» Material provided:
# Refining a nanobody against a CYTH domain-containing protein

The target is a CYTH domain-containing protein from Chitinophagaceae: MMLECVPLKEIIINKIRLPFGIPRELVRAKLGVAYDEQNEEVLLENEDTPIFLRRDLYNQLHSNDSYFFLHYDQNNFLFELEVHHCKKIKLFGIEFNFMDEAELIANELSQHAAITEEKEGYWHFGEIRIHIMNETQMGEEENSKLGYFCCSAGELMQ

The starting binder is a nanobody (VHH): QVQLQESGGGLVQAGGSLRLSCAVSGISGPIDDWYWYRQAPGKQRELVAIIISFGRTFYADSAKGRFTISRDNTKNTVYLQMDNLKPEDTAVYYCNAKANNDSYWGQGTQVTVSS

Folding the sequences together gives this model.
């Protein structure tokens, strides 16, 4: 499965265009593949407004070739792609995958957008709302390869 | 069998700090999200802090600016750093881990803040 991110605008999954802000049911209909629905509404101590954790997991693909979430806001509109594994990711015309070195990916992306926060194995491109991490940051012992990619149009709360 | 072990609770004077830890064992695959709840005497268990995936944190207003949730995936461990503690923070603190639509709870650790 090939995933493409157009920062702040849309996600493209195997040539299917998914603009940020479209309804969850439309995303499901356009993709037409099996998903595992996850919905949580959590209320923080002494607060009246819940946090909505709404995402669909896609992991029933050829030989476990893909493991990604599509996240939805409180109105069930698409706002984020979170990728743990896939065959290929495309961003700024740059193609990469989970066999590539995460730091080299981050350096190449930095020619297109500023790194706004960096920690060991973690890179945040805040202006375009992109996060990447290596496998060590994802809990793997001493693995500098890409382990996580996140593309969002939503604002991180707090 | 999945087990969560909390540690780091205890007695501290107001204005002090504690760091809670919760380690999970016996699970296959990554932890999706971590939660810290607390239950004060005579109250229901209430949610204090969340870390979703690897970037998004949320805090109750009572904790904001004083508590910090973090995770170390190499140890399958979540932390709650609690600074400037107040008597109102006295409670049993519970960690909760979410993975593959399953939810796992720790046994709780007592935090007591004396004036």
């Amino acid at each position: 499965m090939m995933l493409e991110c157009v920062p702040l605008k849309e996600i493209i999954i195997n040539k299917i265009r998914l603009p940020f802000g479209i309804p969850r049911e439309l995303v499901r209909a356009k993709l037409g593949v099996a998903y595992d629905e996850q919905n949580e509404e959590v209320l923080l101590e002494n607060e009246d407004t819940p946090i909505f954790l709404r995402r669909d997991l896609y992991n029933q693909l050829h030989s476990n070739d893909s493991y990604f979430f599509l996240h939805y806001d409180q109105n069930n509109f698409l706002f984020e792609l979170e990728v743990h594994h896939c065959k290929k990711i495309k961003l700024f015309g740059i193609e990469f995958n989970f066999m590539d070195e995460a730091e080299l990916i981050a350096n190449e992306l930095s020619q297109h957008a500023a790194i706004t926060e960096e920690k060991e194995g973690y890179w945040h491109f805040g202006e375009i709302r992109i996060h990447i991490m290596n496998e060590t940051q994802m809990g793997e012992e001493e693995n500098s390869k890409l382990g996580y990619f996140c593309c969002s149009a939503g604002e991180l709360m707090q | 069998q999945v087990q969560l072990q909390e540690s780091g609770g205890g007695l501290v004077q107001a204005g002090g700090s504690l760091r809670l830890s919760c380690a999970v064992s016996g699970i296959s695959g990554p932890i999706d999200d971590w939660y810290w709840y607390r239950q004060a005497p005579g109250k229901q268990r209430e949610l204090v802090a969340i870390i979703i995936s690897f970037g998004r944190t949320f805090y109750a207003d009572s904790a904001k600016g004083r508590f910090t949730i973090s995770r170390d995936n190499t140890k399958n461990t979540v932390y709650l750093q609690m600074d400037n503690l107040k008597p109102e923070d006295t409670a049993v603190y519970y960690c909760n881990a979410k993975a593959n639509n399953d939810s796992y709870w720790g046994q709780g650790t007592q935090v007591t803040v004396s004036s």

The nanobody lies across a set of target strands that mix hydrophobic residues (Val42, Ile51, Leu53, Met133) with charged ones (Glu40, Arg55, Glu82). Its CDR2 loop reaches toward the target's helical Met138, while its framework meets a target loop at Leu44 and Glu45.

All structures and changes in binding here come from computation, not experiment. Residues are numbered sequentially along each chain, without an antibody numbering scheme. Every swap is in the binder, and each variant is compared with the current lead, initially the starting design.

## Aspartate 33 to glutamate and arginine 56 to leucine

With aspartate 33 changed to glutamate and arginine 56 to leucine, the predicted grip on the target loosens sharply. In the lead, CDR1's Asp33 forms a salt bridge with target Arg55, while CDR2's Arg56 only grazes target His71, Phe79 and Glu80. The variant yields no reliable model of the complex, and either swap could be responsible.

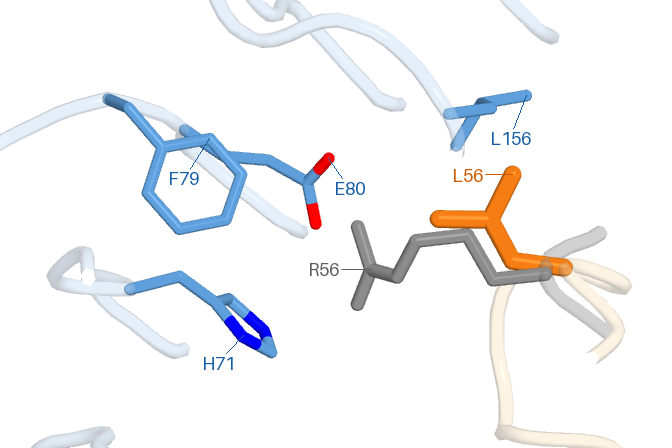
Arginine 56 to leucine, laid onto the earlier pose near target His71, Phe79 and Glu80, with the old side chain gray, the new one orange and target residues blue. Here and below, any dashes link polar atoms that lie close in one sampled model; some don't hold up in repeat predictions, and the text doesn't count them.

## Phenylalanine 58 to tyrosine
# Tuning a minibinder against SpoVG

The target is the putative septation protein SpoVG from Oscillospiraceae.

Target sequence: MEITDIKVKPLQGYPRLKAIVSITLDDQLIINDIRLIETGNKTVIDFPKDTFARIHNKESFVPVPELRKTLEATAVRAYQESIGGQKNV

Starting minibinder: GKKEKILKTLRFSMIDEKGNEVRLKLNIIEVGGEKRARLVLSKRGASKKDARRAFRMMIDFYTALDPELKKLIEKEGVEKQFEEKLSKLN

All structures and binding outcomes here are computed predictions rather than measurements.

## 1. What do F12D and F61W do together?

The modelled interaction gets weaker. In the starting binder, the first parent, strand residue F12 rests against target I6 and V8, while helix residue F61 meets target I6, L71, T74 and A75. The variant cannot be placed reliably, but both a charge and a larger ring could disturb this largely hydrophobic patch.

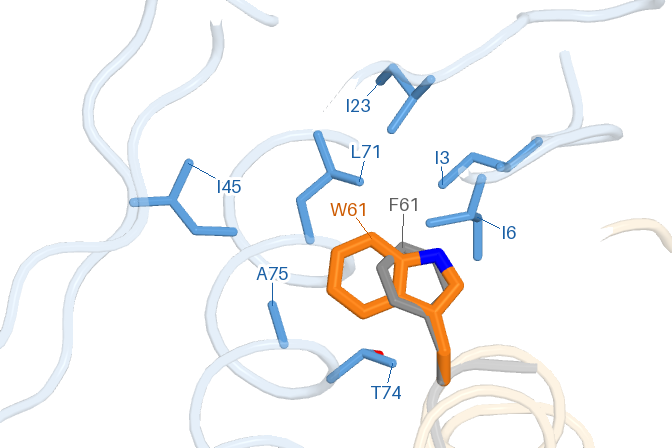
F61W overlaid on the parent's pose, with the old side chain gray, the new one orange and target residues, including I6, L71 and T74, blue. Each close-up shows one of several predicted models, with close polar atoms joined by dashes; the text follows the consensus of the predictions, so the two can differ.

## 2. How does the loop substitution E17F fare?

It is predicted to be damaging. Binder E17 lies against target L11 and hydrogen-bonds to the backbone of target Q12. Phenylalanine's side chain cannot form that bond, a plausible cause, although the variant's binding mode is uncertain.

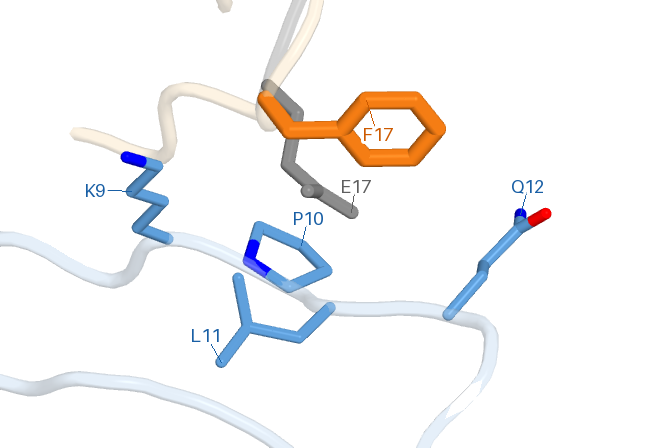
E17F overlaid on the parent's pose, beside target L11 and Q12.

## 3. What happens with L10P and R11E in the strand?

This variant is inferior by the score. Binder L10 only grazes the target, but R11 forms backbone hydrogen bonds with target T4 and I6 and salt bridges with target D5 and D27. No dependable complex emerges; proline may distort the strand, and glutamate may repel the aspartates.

» Work to be completed: Whenever the word "dashes" occurs in a line of the listing above, return that line.

» Reply:
Arginine 56 to leucine, laid onto the earlier pose near target His71, Phe79 and Glu80, with the old side chain gray, the new one orange and target residues blue. Here and below, any dashes link polar atoms that lie close in one sampled model; some don't hold up in repeat predictions, and the text doesn't count them.
F61W overlaid on the parent's pose, with the old side chain gray, the new one orange and target residues, including I6, L71 and T74, blue. Each close-up shows one of several predicted models, with close polar atoms joined by dashes; the text follows the consensus of the predictions, so the two can differ.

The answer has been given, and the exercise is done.